Journal
DVD : Entertainment
Le spectacle est fantastique, mais c’est un peu Brigadoon ! McVicar entraîne l’expédition d’Egypte de Jules César au temps de l’occupation britannique, et lit tout l’opéra du coté de la vis comica :interprétation limitée, frauduleuse même, mais qui autorise un show perpétuel souvent ébouriffant. Dans ce registre (mais on la sent capable d’en prendre à chaque instant le contre-pied) la Cléopâtre de Danielle de Nisse atteint à la perfection, autant par sa plastique et ses jeux de scène désopilants que par la pure beauté de sa voix aussi virtuose qu’expressive. Pour la vaillance Sarah Connolly en remontrerait à toute les contreténors qui ont abordé César, à tous sauf un, Jeffrey Gall, dont les rossignolades de Se in fiorito ameno prato montraient d’autres ailes que celles, alourdies, de la mezzo.
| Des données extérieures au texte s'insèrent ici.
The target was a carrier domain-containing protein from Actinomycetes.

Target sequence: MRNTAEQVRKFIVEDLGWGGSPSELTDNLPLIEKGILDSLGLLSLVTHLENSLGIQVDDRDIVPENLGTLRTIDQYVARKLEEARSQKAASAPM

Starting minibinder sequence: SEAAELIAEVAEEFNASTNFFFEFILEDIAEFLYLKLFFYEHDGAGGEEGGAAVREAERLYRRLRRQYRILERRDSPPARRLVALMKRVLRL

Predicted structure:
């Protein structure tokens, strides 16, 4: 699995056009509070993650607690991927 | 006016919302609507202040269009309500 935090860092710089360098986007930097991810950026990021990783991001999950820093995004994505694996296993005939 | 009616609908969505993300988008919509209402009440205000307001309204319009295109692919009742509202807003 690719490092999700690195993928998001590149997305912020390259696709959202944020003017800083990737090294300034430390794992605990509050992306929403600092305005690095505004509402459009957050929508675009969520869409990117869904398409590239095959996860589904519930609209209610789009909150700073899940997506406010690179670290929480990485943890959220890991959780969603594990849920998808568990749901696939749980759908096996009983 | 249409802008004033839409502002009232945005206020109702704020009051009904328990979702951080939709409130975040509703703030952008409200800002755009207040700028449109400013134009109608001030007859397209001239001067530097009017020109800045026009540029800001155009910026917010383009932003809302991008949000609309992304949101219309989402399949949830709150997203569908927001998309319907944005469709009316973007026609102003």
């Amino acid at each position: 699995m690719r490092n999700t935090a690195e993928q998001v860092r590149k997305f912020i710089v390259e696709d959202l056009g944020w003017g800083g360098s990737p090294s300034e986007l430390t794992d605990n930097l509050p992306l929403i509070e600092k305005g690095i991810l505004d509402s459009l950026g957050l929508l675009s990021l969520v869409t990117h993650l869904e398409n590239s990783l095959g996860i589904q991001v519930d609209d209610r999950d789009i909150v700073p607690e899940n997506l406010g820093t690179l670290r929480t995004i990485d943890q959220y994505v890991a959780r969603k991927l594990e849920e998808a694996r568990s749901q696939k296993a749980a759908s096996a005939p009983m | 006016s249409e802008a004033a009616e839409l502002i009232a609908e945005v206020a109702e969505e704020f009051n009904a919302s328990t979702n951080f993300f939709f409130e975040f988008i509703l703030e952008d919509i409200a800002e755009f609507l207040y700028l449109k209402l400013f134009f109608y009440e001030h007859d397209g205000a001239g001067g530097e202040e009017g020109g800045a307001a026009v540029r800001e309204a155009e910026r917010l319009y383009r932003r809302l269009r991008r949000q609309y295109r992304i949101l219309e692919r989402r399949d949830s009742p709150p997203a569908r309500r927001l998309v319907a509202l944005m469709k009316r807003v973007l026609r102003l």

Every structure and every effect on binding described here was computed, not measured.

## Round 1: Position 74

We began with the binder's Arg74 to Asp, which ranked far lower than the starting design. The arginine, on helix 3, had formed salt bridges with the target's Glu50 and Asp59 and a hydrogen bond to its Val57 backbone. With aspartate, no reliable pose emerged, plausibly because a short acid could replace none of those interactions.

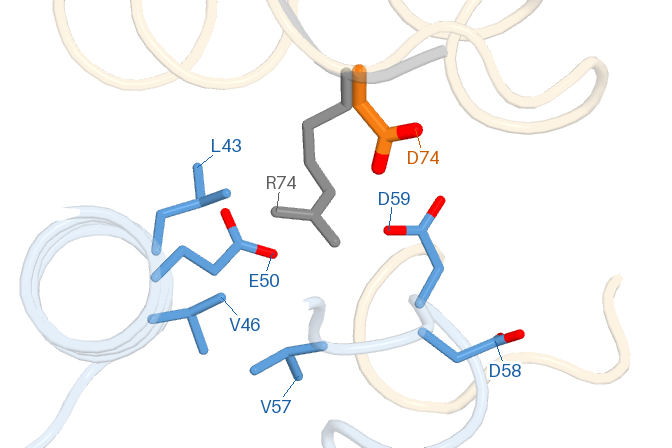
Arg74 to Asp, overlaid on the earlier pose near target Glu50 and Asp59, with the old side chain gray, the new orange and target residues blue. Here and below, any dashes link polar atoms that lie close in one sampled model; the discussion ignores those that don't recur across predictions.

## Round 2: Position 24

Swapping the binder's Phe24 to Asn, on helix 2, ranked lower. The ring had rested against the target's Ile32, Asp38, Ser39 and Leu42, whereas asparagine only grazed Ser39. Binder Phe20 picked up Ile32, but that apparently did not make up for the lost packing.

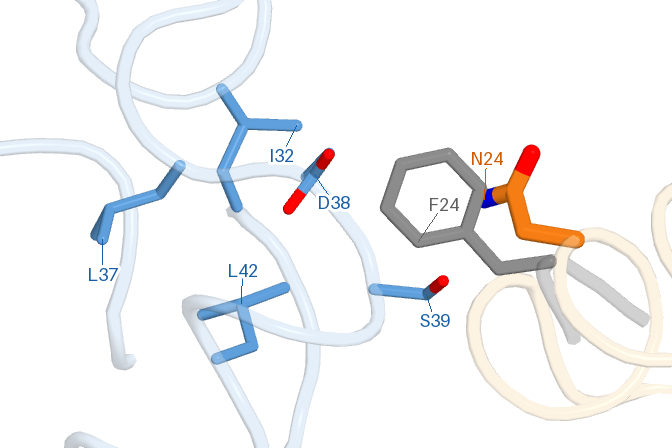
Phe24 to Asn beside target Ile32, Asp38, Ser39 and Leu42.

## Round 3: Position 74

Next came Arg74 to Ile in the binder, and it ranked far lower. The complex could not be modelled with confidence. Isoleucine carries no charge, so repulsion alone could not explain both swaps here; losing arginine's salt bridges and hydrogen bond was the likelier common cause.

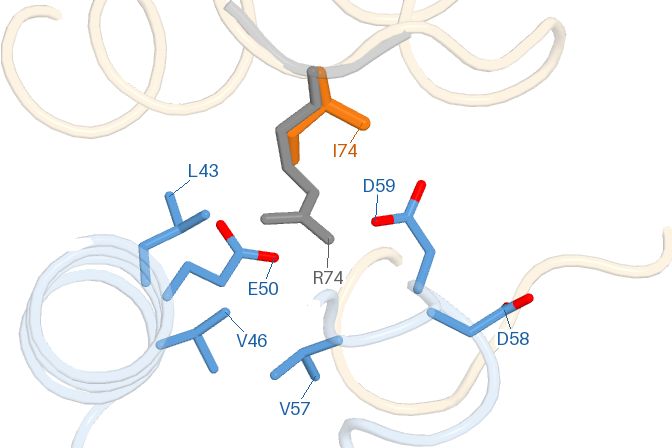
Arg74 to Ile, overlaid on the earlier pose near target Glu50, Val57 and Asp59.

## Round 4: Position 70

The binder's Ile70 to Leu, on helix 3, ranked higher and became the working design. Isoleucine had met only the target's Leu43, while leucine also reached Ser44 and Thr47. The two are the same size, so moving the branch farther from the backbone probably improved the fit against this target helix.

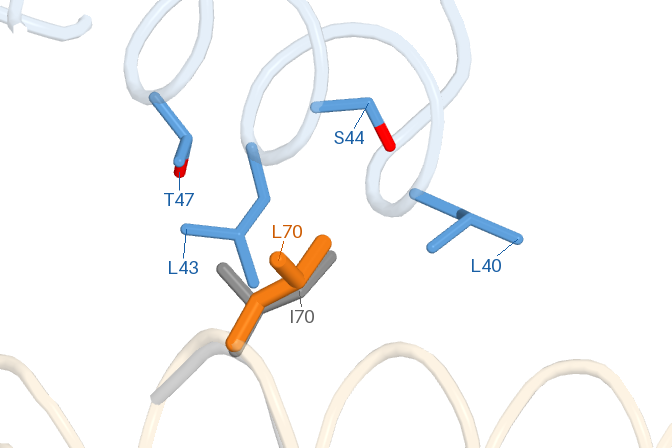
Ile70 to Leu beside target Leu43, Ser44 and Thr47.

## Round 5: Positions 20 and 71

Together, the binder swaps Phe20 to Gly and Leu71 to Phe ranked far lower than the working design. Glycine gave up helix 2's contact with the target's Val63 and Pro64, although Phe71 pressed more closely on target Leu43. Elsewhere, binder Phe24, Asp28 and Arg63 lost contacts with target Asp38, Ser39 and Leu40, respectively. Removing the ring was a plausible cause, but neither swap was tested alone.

On aimera moyennement l’Achille rogue de Christopher Maltman. Inutile de dire que les personnages tragiques sont sacrifiés, mais inégalement : McVicar ne laisse aucune chance à Cornelia (campée terne par une Patricia Bardon parfois fâchée avec la justesse, toujours musicienne cependant) mais rédime Sesto, en lui faisant endosser les culottes de Chérubin. Une formidable Angelika Kirschlager tente et réussit le paris d’un adolescent ivre de vengeance. Simplement saisissant. On tressera aussi des lauriers à Christophe Dumaux, Ptolémée comique que l’on peine à croire dangereux, mais qui éblouit par sa virtuosité et son incarnation follasse (ah le grand moment lorsqu’il endosse la robe très mille et une nuits de sa sœur !).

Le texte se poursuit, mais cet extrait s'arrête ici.